INTRODUCTION
The giant panda is seasonally monoestrus, experiencing a single oestrus with spontaneous ovulation in the spring (Schaller et al., 1985). Although natural breeding produces the majority of cubs in captivity (Xie & Gipps, 2001), the number of sexually competent breeding males is insufficient to create or maintain a genetically diverse population (Hu, 1990; Xie & Gipps, 2001). Inclusion of males that are behaviourally incapable of mating, but that are genetically valuable, is possible through artificial insemination (AI) (see Chapter 20). Accurate monitoring of the oestrous cycle to pinpoint the time of ovulation is critical for timed matings and, especially, AI success.
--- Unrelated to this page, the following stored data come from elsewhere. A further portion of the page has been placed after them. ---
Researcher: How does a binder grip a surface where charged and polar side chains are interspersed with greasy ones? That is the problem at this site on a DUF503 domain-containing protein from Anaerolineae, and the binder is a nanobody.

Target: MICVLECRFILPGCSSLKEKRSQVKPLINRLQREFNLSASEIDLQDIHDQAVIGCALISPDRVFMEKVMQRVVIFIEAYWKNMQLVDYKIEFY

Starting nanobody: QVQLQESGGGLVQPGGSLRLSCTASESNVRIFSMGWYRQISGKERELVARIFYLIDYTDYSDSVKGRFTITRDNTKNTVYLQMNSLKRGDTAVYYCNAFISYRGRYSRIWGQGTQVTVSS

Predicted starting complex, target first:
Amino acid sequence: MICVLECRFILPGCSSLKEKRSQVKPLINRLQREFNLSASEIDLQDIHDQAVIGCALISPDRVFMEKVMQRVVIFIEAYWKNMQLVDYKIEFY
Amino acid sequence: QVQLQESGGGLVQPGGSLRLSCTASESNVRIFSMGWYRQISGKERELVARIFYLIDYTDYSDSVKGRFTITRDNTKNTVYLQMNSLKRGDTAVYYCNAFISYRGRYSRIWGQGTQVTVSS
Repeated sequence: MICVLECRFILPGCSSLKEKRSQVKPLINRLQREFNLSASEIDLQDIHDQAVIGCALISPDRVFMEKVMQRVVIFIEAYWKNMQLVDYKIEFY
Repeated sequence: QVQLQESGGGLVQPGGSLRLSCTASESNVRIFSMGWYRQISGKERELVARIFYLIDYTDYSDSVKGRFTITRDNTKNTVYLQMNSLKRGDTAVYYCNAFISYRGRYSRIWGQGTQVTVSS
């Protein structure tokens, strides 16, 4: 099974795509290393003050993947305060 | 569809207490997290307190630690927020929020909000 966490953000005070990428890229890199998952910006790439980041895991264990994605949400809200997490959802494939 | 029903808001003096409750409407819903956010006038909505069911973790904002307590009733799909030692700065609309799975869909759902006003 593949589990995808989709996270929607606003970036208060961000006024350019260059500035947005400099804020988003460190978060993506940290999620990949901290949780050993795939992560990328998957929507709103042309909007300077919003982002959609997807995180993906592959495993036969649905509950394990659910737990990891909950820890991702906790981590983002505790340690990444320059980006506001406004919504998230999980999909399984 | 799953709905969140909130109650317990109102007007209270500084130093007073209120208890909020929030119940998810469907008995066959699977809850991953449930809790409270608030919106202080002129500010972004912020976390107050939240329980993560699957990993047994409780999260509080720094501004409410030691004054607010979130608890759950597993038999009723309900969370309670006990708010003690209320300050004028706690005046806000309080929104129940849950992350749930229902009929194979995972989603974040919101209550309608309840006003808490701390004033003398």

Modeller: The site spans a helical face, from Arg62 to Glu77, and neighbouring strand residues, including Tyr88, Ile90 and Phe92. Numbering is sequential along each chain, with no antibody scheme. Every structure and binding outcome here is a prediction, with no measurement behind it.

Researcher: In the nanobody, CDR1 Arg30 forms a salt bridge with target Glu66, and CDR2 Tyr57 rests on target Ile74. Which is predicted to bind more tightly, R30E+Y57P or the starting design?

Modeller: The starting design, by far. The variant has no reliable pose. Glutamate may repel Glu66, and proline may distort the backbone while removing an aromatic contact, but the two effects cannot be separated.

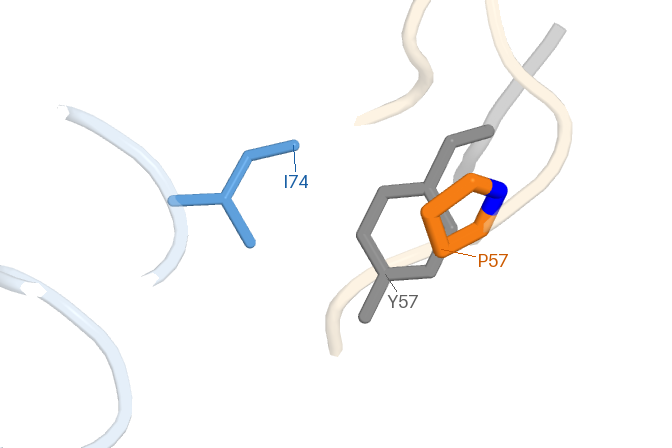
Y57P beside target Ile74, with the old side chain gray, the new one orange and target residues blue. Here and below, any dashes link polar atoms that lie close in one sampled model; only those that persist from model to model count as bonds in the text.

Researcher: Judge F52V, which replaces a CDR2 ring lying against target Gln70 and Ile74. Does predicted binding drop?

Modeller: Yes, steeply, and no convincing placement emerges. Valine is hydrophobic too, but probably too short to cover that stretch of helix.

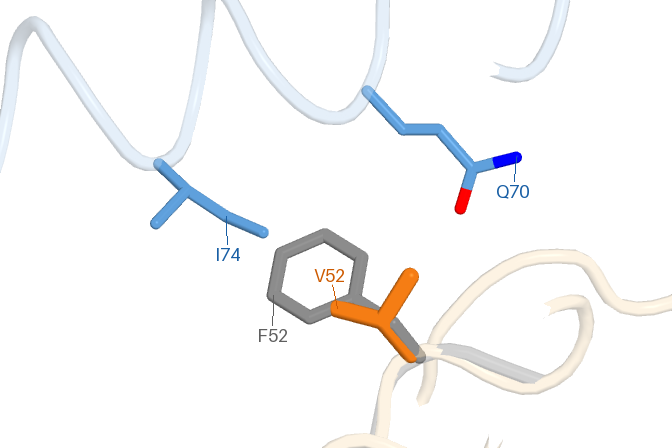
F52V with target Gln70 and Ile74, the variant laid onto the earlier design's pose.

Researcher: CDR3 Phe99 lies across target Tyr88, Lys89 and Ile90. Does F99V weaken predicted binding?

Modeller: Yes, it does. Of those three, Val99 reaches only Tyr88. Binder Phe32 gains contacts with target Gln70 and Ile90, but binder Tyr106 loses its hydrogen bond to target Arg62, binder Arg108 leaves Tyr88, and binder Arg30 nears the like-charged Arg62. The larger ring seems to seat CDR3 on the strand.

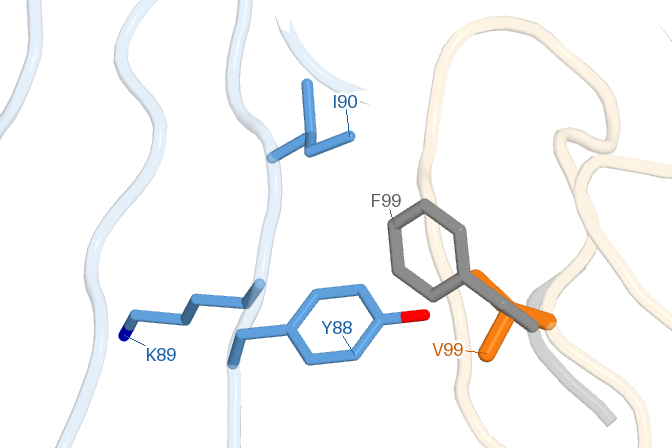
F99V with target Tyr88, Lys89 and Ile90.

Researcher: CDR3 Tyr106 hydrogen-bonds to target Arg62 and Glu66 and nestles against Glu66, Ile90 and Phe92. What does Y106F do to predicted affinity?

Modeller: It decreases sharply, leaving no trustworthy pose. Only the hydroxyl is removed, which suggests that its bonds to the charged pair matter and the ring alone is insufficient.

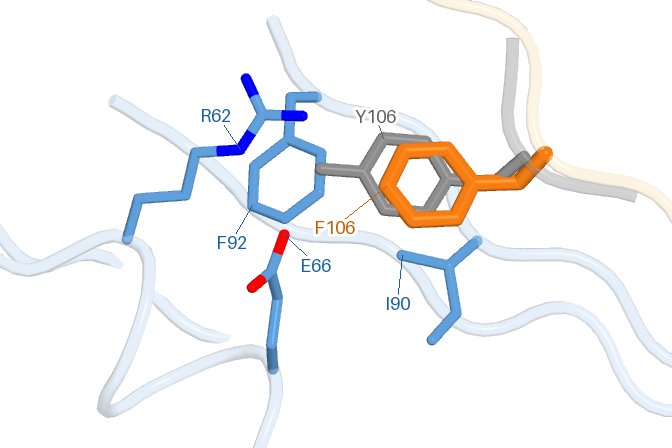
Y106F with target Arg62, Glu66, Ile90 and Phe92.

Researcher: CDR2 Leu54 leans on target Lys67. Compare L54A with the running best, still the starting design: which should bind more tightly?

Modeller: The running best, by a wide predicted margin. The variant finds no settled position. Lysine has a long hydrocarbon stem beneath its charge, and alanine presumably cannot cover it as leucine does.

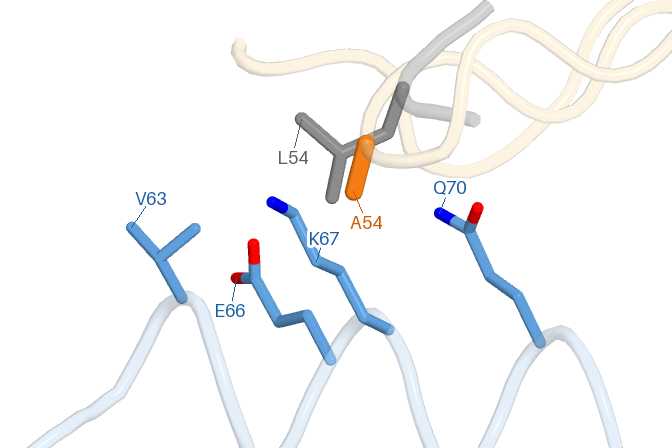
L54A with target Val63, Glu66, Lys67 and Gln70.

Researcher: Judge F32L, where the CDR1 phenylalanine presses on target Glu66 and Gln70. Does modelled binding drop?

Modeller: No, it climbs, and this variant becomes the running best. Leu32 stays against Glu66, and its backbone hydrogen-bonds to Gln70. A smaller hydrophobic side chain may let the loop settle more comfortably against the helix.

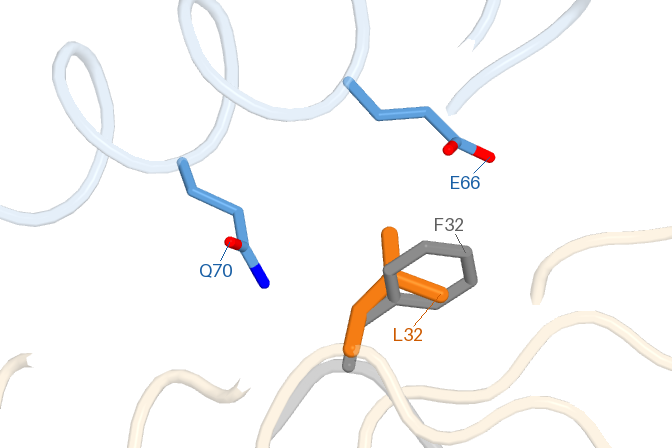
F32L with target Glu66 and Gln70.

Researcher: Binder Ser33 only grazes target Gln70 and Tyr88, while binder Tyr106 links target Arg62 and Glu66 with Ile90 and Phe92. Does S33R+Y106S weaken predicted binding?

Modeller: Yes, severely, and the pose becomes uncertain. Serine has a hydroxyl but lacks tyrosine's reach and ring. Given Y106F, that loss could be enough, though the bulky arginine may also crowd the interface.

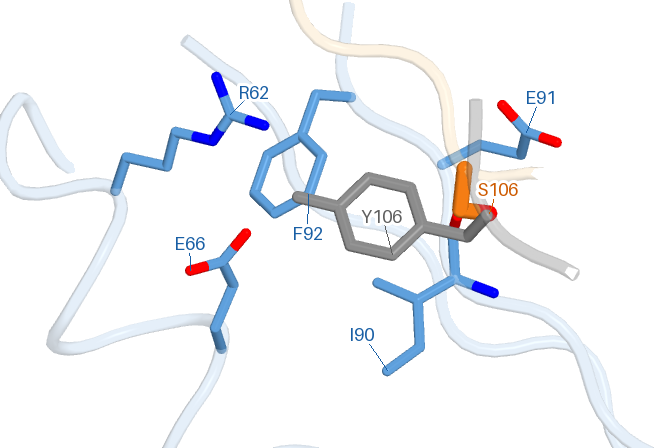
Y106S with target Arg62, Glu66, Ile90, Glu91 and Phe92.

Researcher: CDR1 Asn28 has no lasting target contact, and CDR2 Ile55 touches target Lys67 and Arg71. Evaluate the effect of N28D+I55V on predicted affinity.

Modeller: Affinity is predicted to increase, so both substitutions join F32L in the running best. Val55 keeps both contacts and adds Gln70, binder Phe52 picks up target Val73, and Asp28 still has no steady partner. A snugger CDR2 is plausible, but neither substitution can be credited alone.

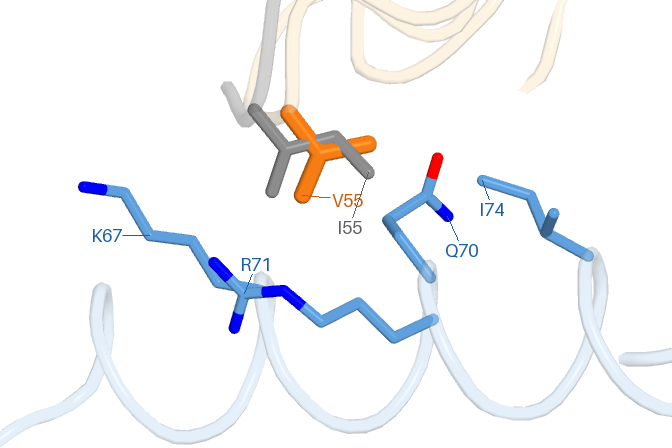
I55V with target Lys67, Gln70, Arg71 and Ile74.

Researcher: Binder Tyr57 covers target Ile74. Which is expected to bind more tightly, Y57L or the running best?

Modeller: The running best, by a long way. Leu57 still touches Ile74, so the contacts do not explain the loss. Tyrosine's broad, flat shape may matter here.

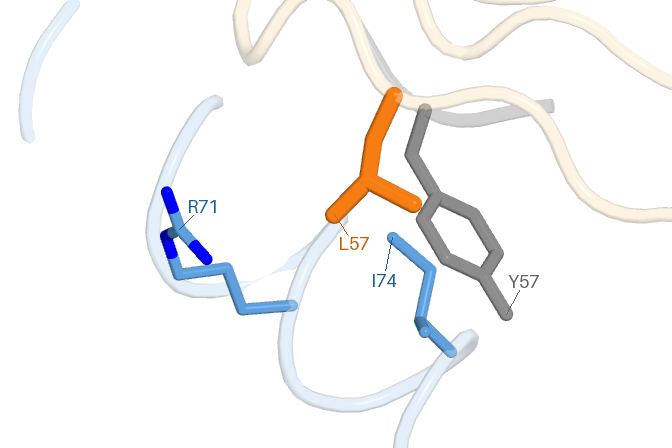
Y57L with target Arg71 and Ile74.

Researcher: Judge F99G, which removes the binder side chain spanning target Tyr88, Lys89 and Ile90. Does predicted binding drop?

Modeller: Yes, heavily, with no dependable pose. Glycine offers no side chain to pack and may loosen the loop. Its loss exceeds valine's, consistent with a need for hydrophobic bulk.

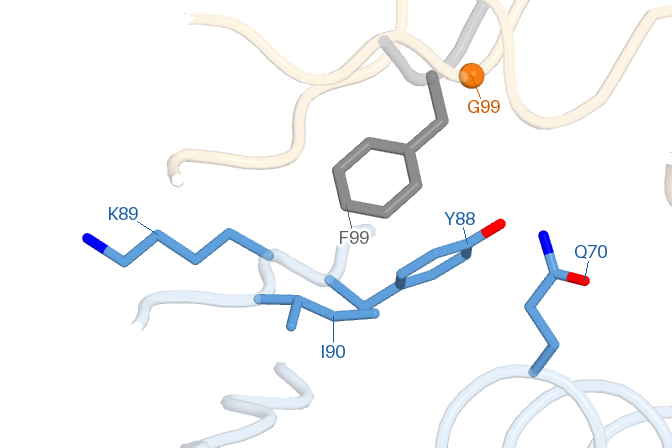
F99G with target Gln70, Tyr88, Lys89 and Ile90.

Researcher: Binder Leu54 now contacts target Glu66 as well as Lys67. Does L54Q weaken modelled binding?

The vaginal epithelium of many mammalian species is responsive to changes in circulating oestrogen concentrations. The value of vaginal cytology in monitoring the oestrous cycle of rodents (Zylicz et al., 1967; Parakkal, 1974) and domestic carnivores (Shutte, 1967; Mills et al., 1979) is widely recognised. In routine practice, evaluating vaginal cytology in these taxa involves quantifying proportions of mature exfoliated epithelial cells, also known as superficial, cornified or keratinised cells. Increasing proportions of mature cells are correlated with the pre-oestrual rise in oestrogen as well as oestrous behaviours.
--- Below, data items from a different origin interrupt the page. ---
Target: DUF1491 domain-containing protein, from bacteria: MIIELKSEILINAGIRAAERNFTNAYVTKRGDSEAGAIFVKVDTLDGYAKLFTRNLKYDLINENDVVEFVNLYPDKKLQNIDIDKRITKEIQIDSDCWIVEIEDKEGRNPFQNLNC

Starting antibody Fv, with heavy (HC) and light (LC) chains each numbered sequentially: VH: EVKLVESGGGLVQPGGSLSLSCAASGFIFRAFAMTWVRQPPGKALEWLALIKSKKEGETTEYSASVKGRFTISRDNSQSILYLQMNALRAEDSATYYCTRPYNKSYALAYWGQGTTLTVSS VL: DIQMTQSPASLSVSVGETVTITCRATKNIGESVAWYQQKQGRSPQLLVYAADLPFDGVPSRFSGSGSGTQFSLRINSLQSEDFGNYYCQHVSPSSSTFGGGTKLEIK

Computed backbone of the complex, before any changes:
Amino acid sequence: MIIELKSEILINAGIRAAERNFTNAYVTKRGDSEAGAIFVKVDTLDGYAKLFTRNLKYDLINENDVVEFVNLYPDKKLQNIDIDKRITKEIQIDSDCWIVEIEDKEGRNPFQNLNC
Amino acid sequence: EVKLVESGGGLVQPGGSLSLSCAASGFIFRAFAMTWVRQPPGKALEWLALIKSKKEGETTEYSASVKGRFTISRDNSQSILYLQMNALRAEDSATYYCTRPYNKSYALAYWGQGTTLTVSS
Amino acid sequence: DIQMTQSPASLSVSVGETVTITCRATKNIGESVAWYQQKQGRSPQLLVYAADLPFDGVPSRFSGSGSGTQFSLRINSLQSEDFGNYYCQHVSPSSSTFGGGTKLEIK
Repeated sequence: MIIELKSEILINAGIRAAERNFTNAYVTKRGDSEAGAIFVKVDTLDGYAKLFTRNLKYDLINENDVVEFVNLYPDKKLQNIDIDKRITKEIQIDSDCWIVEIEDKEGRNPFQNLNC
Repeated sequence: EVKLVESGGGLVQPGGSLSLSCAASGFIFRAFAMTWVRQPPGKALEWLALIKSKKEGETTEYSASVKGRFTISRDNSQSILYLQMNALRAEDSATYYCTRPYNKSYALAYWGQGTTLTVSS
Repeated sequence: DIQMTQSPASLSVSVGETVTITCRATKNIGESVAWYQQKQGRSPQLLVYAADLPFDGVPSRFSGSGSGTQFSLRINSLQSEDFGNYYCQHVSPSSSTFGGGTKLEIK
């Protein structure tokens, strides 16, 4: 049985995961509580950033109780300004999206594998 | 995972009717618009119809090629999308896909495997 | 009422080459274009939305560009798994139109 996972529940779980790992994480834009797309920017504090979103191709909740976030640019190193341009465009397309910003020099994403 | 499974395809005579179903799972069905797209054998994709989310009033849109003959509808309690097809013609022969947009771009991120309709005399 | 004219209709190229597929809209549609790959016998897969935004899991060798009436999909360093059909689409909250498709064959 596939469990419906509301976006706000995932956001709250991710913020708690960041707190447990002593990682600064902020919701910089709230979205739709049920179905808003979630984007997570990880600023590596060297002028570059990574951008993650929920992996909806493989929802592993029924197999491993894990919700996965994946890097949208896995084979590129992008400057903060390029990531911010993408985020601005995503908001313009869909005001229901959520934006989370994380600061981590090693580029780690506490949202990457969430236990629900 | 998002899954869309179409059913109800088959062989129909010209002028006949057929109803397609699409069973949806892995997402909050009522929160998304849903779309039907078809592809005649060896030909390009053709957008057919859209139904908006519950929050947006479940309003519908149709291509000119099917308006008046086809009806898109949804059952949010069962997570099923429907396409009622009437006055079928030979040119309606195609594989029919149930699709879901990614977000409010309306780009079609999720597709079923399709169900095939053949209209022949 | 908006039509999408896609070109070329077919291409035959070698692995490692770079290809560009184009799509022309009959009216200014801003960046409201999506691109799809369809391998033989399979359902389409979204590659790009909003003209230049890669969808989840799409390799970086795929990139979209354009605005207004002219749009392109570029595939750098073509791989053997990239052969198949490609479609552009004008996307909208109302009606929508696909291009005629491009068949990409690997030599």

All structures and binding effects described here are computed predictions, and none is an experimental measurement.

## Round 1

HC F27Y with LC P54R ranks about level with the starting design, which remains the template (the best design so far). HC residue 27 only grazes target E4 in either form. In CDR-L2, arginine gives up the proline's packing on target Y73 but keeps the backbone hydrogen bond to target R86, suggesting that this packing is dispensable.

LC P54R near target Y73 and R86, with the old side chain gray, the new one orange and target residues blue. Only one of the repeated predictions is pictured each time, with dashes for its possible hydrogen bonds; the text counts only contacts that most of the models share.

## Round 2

Despite the logistical difficulty of obtaining vaginal cells from most wildlife species, the oestrous cycles of several small carnivores (raccoon dog: Valtonen et al., 1977; river otter: Stenson, 1988; tayra: Poglayen-Neuwall et al., 1989; multiple ferret species: Mead et al., 1990; Williams et al., 1992; mink: Klotchkov et al., 1998; fox: Boue et al.